DIRECTIONS FOR THIS TASK: Lines in the material below that include "orange" need to be tallied; give the total alone.

DATA RECORDS:
※ ※ ※

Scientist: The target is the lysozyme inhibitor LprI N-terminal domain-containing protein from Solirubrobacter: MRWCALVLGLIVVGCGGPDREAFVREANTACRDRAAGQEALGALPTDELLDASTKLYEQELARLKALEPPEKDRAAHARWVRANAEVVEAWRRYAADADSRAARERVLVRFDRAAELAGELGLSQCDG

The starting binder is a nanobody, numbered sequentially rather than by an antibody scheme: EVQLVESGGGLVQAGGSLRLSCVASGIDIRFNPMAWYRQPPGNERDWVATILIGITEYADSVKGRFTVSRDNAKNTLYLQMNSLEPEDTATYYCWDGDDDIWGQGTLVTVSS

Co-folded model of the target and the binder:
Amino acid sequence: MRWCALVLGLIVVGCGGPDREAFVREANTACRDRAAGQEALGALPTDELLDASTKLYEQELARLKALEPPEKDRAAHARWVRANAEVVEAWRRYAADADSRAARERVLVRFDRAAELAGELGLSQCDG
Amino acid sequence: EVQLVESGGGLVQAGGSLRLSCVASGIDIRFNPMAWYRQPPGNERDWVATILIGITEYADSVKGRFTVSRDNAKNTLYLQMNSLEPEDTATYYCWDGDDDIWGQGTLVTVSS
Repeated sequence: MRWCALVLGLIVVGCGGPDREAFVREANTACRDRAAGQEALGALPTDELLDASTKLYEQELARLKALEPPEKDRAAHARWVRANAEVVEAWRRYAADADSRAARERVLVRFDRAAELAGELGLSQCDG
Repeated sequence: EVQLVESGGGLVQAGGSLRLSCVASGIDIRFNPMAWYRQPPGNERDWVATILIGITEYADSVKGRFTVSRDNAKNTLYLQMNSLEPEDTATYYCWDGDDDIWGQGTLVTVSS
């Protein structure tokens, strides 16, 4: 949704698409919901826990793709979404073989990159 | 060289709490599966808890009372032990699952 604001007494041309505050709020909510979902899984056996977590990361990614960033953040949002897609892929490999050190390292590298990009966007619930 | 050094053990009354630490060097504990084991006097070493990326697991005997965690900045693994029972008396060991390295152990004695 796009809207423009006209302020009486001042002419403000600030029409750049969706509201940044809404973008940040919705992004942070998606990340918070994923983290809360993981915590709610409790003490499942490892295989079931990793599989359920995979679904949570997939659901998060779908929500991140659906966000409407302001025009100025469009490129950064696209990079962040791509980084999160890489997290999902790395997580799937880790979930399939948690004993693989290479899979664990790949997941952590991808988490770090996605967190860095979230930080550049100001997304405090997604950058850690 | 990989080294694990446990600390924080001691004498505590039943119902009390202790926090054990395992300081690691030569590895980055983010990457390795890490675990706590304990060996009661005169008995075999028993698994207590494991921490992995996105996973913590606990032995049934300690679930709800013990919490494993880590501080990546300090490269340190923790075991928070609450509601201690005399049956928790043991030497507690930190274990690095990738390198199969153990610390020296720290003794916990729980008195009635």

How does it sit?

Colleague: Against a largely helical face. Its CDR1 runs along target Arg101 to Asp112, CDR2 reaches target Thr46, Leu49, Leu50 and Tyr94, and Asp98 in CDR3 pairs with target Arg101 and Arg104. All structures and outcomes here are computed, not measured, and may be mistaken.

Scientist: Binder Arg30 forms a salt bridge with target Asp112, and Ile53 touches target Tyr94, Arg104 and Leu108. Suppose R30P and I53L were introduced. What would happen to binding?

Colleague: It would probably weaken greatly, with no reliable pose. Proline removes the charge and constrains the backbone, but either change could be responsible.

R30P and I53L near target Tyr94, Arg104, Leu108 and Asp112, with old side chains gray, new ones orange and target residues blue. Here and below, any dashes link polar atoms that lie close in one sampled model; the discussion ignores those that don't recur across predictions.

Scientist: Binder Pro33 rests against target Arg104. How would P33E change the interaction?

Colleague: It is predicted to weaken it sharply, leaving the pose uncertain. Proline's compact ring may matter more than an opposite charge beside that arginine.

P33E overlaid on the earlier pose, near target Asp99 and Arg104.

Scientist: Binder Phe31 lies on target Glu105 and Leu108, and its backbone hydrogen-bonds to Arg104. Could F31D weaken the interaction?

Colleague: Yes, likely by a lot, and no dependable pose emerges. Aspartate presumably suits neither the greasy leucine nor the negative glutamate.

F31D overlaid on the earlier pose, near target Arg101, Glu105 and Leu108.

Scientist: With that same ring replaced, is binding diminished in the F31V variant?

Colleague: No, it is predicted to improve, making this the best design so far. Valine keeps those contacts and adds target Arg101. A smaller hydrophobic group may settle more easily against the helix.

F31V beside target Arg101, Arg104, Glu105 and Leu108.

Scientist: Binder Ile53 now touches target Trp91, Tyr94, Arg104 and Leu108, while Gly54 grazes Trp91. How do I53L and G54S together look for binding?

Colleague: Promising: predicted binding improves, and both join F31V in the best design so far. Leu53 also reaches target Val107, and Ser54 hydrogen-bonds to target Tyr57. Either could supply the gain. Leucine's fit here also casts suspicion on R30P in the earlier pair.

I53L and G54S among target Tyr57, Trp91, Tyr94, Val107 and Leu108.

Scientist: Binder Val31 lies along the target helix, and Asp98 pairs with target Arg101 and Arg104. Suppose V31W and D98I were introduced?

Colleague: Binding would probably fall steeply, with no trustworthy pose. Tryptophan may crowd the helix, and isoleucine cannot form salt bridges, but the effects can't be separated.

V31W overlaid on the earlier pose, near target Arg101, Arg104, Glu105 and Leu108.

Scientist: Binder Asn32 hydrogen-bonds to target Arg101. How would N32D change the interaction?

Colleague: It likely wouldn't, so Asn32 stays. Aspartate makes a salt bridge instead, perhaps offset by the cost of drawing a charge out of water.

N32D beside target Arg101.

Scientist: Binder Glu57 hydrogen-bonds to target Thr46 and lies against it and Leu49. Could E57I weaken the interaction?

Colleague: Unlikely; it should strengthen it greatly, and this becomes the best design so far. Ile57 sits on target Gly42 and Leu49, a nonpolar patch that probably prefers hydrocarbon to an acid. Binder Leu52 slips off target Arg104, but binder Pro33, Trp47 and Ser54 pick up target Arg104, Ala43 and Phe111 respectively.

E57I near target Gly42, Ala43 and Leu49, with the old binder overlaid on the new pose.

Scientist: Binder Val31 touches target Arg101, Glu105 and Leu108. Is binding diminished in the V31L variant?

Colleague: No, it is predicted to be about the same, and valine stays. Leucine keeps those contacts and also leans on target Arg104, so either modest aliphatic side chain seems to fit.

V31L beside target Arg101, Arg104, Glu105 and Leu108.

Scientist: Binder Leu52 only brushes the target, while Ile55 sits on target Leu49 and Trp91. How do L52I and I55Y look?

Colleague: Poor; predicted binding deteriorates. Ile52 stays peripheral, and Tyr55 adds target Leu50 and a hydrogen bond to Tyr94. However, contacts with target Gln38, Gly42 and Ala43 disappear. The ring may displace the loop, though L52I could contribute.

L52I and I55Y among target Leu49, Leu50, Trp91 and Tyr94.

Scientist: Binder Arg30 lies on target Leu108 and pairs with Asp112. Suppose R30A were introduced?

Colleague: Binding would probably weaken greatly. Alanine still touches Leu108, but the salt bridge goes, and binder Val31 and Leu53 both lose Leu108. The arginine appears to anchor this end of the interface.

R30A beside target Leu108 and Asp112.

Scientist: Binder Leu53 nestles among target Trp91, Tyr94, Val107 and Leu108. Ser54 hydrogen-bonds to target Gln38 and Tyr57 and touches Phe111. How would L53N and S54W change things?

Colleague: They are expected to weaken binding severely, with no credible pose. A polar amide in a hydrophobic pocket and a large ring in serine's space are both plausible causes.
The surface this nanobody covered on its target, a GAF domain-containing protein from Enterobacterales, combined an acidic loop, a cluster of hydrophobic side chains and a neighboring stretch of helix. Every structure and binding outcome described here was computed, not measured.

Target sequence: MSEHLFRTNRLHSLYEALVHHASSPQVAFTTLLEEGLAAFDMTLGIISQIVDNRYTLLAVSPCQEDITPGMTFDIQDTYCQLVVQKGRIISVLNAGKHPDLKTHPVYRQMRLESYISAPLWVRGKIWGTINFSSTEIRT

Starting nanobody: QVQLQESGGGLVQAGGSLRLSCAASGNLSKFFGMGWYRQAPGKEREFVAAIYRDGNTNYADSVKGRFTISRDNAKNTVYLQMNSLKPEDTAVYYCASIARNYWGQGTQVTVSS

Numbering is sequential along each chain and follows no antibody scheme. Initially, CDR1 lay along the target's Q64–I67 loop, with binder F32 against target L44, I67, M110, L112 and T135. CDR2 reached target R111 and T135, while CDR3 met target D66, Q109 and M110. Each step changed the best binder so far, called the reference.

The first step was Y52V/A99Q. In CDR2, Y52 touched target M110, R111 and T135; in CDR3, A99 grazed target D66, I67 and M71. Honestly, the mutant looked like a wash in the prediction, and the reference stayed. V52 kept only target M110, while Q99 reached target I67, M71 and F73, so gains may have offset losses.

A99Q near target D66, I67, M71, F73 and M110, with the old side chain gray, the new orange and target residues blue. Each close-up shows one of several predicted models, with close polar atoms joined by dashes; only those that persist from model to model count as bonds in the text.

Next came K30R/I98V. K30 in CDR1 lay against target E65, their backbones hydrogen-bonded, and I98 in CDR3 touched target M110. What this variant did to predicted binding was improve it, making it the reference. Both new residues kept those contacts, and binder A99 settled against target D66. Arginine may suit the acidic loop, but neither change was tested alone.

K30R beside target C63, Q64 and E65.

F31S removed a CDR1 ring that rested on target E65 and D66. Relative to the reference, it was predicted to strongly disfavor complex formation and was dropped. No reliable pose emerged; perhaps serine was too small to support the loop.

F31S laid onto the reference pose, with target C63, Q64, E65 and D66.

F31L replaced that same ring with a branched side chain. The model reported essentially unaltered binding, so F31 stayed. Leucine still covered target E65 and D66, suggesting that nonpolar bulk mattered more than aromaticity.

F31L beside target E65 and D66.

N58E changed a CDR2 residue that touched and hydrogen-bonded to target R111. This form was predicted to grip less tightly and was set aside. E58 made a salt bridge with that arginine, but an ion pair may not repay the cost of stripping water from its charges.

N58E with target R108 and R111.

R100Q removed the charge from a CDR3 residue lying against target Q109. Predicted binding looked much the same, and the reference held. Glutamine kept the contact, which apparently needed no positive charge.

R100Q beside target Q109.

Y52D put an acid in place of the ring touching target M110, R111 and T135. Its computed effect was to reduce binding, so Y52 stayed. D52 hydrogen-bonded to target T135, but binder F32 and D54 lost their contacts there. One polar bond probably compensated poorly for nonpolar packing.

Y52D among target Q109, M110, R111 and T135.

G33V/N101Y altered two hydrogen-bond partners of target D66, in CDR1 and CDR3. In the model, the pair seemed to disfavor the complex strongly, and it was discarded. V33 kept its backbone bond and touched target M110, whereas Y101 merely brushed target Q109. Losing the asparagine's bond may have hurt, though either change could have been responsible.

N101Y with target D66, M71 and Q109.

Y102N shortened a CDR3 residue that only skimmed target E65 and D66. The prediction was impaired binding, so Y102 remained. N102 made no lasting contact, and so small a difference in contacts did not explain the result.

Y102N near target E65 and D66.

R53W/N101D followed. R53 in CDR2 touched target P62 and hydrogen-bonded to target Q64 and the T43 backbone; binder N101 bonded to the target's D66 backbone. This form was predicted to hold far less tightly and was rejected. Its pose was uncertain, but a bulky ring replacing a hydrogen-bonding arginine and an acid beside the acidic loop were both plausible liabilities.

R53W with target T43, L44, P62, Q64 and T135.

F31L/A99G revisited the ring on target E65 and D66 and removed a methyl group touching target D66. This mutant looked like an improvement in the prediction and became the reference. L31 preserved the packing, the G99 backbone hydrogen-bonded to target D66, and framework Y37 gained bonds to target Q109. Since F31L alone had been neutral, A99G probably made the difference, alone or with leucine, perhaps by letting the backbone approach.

※ ※ ※

OUTPUT: 2